Please return the lines of the data below, word for word, from the first line through the line containing "Consultant: Numbering is".

Saved data entries:
▼
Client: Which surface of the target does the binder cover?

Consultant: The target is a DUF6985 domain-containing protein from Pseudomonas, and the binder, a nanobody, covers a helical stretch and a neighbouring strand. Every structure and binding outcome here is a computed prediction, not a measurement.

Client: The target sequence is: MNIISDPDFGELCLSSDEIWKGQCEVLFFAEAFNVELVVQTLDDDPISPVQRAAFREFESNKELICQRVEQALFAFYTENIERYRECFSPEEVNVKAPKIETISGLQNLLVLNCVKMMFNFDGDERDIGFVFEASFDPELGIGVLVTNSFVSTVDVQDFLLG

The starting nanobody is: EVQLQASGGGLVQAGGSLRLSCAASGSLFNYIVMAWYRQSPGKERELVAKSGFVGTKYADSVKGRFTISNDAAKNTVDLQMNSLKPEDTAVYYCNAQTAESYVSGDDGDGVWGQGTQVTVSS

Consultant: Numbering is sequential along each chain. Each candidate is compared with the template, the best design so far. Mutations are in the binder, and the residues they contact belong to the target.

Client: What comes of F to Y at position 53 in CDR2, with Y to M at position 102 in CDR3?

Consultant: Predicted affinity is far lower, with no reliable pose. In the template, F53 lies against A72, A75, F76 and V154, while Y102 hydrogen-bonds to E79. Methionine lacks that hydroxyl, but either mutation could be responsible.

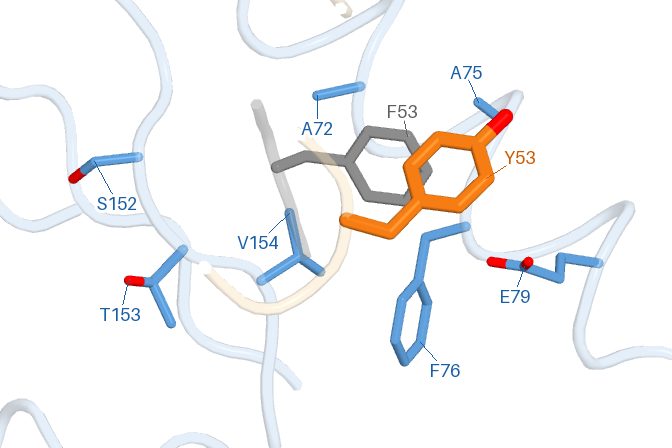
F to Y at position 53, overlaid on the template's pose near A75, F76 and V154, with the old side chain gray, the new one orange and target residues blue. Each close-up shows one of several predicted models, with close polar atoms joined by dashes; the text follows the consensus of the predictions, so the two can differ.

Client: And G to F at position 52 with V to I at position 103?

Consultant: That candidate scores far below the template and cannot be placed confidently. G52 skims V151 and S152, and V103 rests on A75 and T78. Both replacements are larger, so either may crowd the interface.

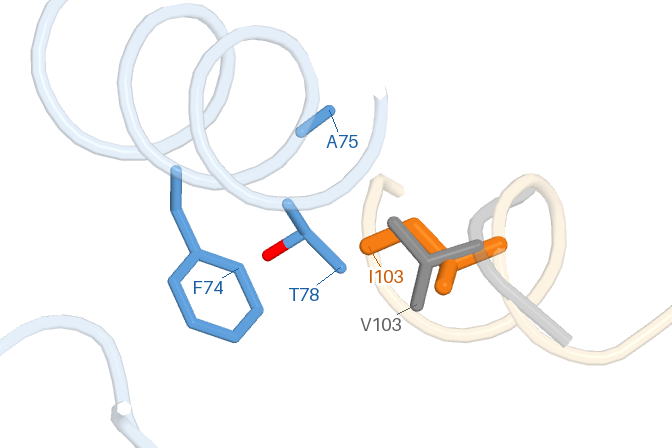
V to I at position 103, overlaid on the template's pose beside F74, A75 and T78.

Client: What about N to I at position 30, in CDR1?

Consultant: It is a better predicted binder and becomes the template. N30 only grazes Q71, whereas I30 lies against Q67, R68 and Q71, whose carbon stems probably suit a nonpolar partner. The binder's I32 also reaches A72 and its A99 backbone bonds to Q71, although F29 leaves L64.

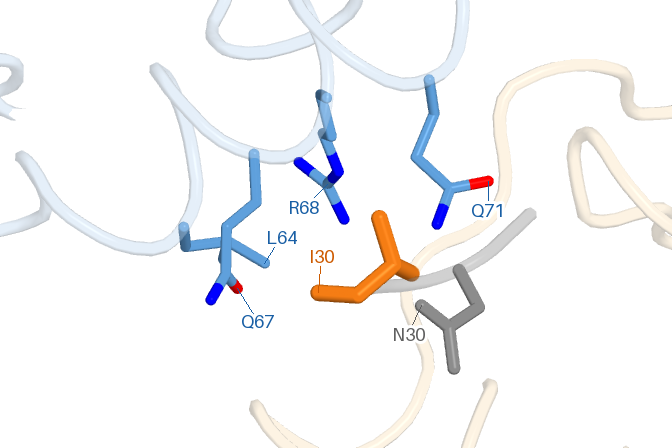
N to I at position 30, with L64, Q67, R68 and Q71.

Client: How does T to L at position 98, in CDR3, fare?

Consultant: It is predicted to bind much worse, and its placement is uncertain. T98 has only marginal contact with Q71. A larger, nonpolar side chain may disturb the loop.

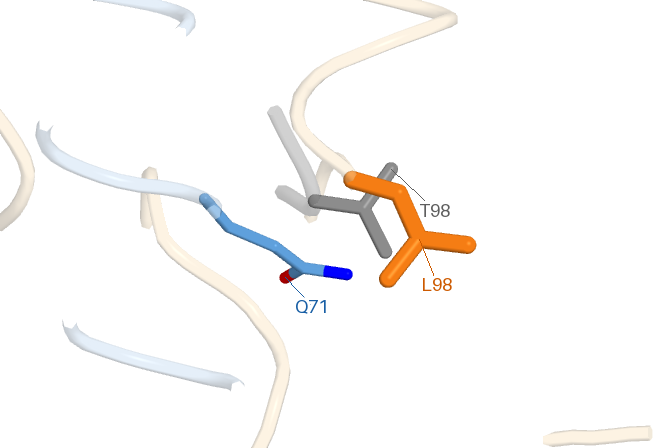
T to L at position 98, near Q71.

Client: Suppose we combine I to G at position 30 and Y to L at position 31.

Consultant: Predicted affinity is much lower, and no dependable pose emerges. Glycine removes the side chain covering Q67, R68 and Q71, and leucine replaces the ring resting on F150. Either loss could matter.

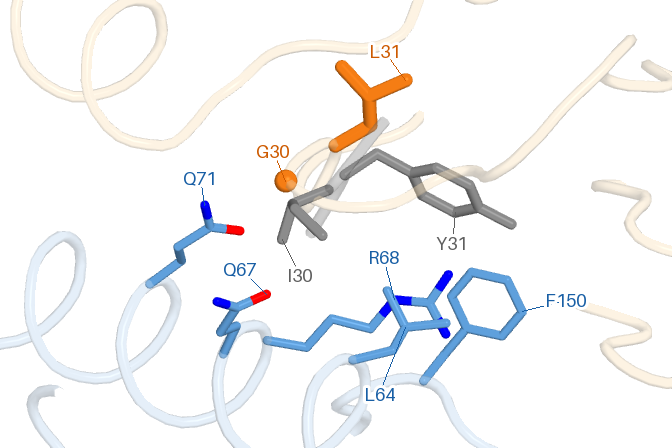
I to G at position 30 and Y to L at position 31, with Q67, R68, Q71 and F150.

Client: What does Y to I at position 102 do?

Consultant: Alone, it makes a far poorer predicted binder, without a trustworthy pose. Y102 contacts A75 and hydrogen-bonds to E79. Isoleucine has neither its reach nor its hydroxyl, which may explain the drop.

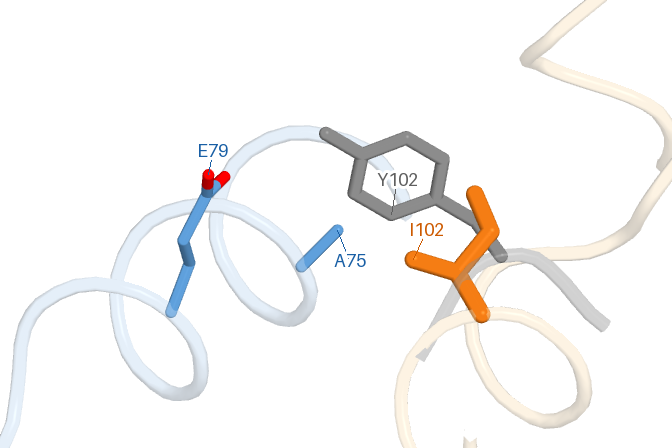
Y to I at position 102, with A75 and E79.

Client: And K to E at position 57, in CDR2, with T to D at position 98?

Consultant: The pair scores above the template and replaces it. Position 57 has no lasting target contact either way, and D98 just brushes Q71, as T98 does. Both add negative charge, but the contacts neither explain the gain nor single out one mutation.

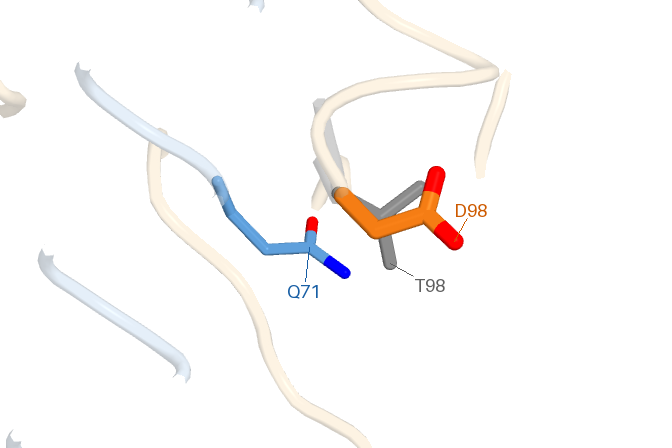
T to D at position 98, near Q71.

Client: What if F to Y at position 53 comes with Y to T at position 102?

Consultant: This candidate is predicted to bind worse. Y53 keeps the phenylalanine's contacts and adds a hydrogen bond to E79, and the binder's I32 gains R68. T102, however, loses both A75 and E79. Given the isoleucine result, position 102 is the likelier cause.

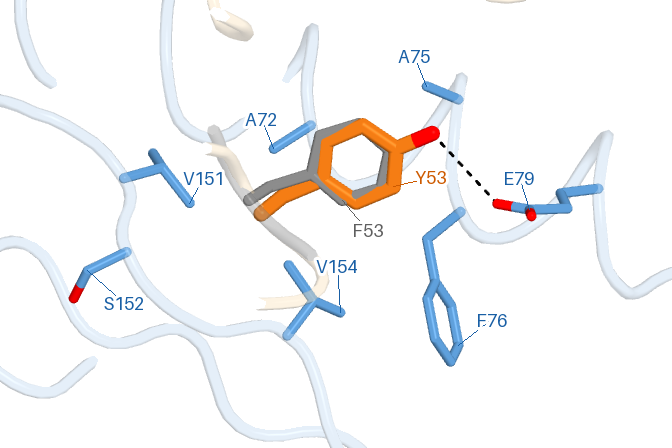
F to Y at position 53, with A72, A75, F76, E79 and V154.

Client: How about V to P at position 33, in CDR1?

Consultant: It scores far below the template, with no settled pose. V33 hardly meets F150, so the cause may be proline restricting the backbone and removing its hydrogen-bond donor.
▲
=== Answer to the problem ===
Client: Which surface of the target does the binder cover?

Consultant: The target is a DUF6985 domain-containing protein from Pseudomonas, and the binder, a nanobody, covers a helical stretch and a neighbouring strand. Every structure and binding outcome here is a computed prediction, not a measurement.

Client: The target sequence is: MNIISDPDFGELCLSSDEIWKGQCEVLFFAEAFNVELVVQTLDDDPISPVQRAAFREFESNKELICQRVEQALFAFYTENIERYRECFSPEEVNVKAPKIETISGLQNLLVLNCVKMMFNFDGDERDIGFVFEASFDPELGIGVLVTNSFVSTVDVQDFLLG

The starting nanobody is: EVQLQASGGGLVQAGGSLRLSCAASGSLFNYIVMAWYRQSPGKERELVAKSGFVGTKYADSVKGRFTISNDAAKNTVDLQMNSLKPEDTAVYYCNAQTAESYVSGDDGDGVWGQGTQVTVSS

Consultant: Numbering is sequential along each chain. Each candidate is compared with the template, the best design so far. Mutations are in the binder, and the residues they contact belong to the target.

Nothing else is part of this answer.